Dataset entries
=== Section Start ===

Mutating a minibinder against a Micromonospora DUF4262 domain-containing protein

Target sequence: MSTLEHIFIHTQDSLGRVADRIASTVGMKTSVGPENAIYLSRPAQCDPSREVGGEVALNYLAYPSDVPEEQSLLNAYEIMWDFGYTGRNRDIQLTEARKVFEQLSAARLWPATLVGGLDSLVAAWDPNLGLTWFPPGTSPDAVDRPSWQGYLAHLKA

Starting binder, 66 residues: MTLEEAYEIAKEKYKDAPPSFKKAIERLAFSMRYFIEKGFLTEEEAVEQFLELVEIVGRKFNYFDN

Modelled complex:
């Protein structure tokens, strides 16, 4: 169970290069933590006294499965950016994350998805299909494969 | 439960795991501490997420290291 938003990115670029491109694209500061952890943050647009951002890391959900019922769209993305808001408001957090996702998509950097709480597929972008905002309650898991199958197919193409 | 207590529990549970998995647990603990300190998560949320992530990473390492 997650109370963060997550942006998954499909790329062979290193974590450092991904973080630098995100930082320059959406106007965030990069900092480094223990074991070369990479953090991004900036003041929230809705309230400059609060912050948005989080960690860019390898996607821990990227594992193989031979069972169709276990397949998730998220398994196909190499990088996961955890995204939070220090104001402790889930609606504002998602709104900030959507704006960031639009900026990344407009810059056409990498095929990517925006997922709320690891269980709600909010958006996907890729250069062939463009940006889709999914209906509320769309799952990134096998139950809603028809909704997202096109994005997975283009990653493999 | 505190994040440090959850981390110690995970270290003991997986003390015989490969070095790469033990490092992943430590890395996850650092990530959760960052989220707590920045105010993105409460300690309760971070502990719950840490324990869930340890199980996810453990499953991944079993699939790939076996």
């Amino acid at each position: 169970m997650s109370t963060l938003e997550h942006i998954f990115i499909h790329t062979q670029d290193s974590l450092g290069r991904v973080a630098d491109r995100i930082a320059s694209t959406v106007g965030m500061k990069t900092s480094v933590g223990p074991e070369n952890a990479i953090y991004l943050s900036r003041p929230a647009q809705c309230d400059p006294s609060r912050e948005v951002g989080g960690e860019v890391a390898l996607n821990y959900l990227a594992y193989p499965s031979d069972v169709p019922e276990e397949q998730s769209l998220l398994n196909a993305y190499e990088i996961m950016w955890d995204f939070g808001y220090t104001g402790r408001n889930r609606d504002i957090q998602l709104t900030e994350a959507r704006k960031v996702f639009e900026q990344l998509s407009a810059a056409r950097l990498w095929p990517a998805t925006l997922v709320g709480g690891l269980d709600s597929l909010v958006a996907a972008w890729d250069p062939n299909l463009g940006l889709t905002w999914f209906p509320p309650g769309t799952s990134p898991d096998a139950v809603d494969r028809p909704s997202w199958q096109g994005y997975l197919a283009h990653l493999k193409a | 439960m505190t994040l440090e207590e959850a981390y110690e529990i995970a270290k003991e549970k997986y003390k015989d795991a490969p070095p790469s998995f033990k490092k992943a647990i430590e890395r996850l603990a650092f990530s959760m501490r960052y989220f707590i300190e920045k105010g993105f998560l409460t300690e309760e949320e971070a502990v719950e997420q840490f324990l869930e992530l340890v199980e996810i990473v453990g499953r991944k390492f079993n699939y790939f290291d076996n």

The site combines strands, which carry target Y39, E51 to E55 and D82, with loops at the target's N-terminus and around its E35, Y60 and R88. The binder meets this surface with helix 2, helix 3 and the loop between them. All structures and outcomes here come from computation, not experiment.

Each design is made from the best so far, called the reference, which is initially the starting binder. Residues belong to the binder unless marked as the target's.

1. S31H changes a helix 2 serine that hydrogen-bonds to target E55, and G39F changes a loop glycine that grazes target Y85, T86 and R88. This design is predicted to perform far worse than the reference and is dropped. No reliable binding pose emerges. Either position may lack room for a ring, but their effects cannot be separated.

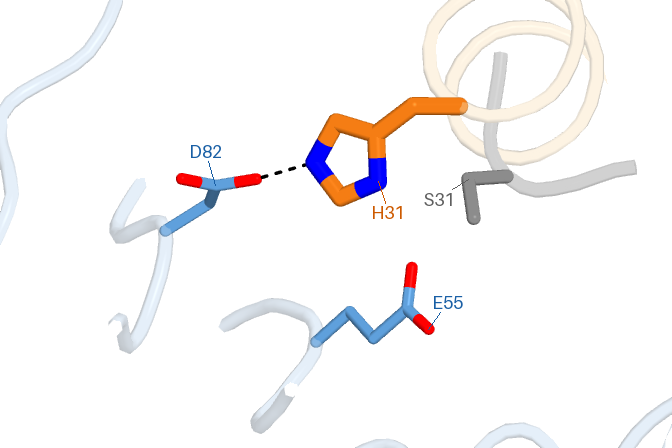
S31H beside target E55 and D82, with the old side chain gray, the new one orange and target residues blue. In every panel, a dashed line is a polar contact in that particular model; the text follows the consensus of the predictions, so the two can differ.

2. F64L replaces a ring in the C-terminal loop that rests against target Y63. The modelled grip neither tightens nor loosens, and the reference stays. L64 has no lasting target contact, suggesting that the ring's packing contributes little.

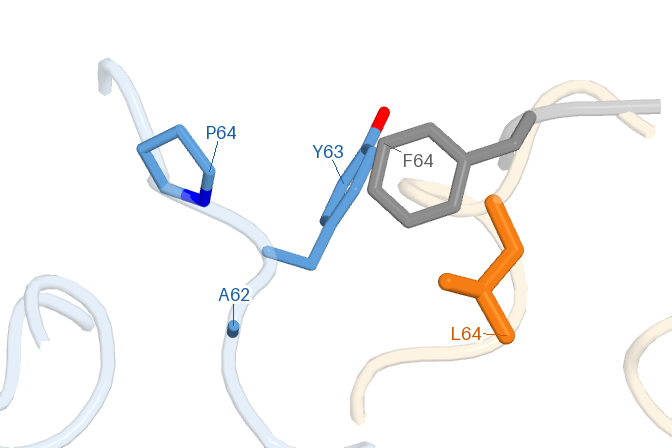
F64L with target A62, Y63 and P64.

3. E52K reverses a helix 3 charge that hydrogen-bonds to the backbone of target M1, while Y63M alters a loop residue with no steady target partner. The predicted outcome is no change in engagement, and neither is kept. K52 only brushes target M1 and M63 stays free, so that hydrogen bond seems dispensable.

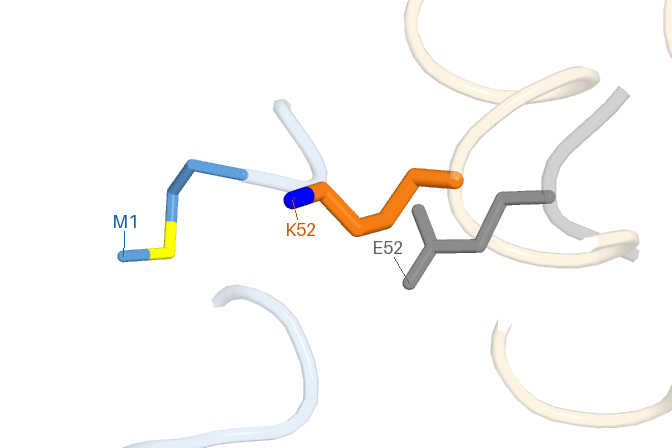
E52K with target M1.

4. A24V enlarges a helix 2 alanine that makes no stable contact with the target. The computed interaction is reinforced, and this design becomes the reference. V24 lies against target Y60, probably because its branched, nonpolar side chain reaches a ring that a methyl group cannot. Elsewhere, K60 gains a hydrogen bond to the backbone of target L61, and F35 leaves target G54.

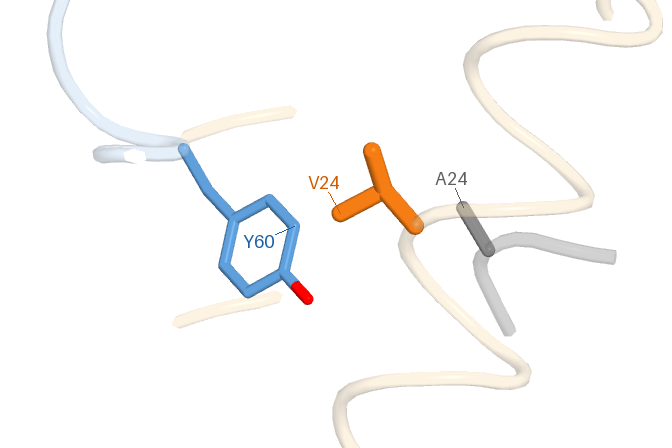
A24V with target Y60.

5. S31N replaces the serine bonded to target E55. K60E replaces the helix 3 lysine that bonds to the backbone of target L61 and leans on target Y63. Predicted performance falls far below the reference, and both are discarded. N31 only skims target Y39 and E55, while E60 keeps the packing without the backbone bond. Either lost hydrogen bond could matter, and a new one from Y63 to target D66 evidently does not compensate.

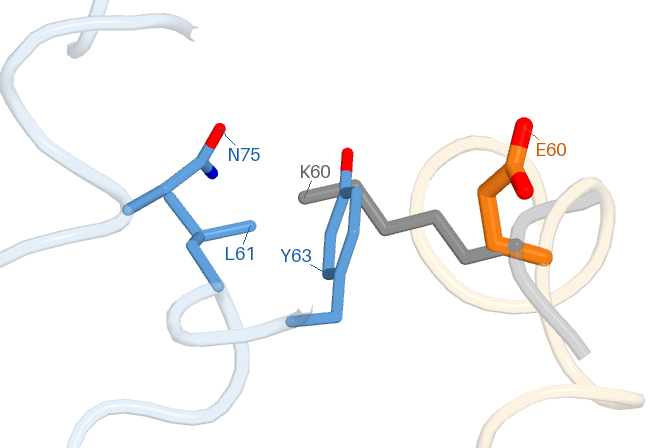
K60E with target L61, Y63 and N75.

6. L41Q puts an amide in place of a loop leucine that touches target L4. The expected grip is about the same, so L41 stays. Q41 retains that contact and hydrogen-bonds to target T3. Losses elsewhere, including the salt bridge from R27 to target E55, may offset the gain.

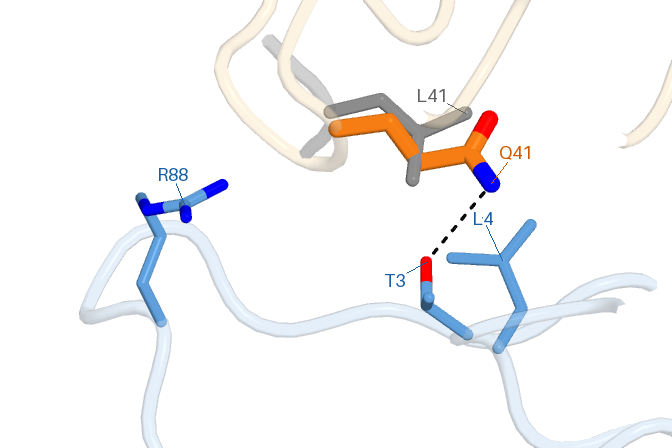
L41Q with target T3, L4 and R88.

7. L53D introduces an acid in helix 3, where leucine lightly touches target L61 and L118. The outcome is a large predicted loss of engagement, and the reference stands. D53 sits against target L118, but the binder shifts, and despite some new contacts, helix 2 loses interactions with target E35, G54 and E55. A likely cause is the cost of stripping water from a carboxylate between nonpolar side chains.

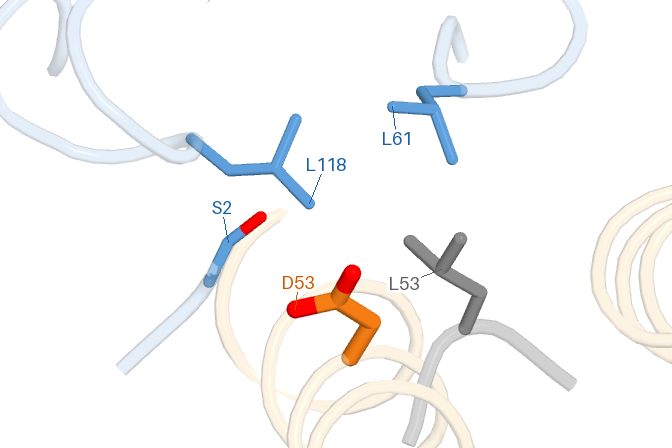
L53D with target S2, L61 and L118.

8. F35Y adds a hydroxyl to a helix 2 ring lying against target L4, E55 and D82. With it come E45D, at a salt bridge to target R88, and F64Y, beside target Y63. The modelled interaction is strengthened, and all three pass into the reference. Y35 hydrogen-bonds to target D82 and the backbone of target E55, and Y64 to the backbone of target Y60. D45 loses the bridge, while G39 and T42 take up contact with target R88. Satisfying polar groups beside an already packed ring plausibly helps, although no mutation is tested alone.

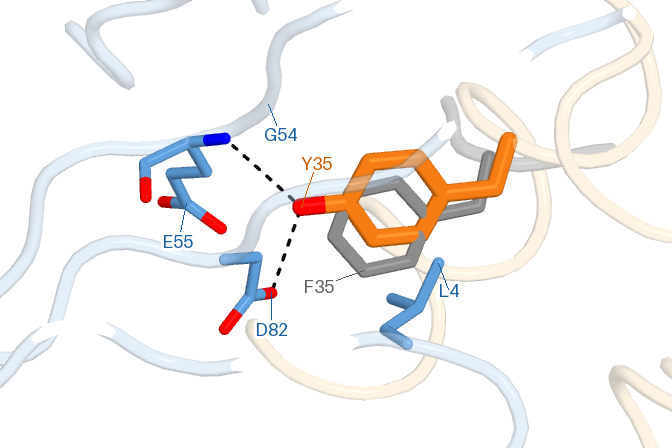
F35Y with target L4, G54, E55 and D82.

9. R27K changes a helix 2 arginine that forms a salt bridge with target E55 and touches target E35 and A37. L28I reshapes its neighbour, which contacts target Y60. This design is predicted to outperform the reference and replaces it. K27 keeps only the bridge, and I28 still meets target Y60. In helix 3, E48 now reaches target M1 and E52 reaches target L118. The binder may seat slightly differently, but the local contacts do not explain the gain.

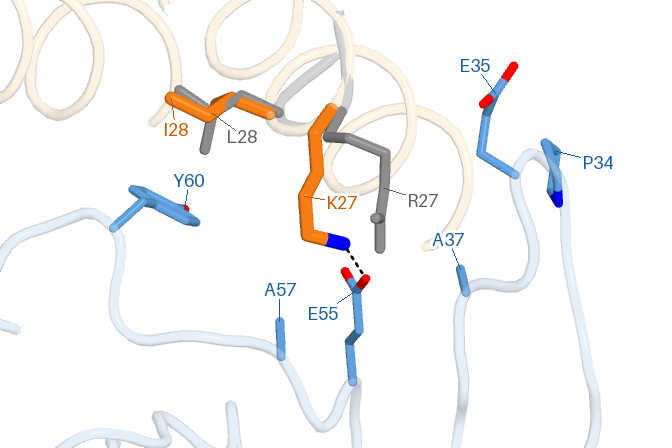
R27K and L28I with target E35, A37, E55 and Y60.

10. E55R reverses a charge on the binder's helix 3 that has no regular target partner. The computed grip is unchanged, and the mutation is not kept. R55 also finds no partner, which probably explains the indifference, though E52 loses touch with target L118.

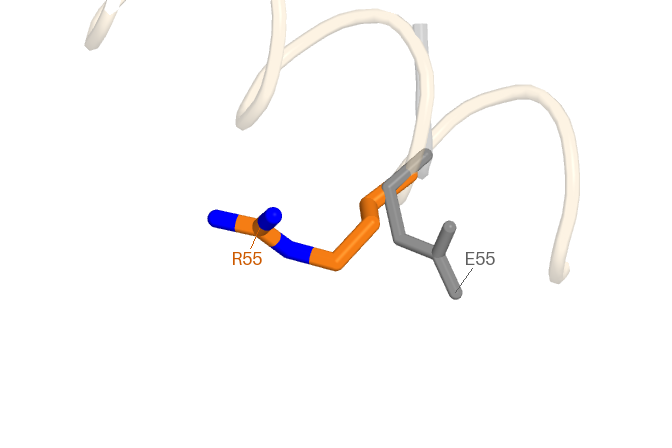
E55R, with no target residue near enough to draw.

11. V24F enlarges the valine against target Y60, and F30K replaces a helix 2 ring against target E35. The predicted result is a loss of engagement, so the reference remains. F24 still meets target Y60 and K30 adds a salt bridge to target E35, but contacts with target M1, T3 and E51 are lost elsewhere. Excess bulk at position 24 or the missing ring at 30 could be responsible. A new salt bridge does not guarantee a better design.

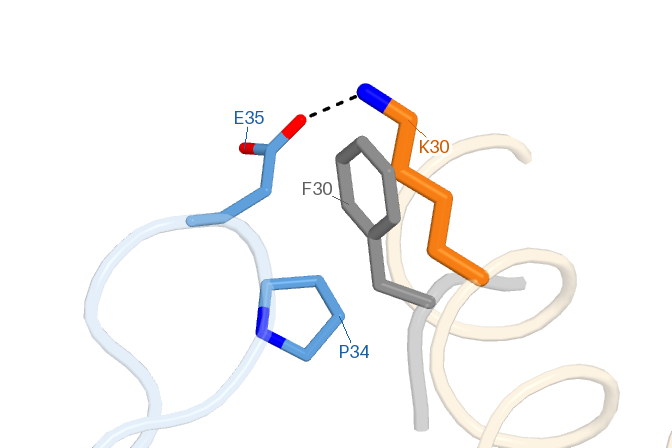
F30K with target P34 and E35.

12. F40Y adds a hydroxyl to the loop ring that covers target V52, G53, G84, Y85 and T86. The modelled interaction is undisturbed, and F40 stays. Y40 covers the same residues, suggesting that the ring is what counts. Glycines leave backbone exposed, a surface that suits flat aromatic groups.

=== Section End ===

Using the data above, show each line where "changes" occurs.

#### Task response
1. S31H changes a helix 2 serine that hydrogen-bonds to target E55, and G39F changes a loop glycine that grazes target Y85, T86 and R88. This design is predicted to perform far worse than the reference and is dropped. No reliable binding pose emerges. Either position may lack room for a ring, but their effects cannot be separated.
9. R27K changes a helix 2 arginine that forms a salt bridge with target E55 and touches target E35 and A37. L28I reshapes its neighbour, which contacts target Y60. This design is predicted to outperform the reference and replaces it. K27 keeps only the bridge, and I28 still meets target Y60. In helix 3, E48 now reaches target M1 and E52 reaches target L118. The binder may seat slightly differently, but the local contacts do not explain the gain.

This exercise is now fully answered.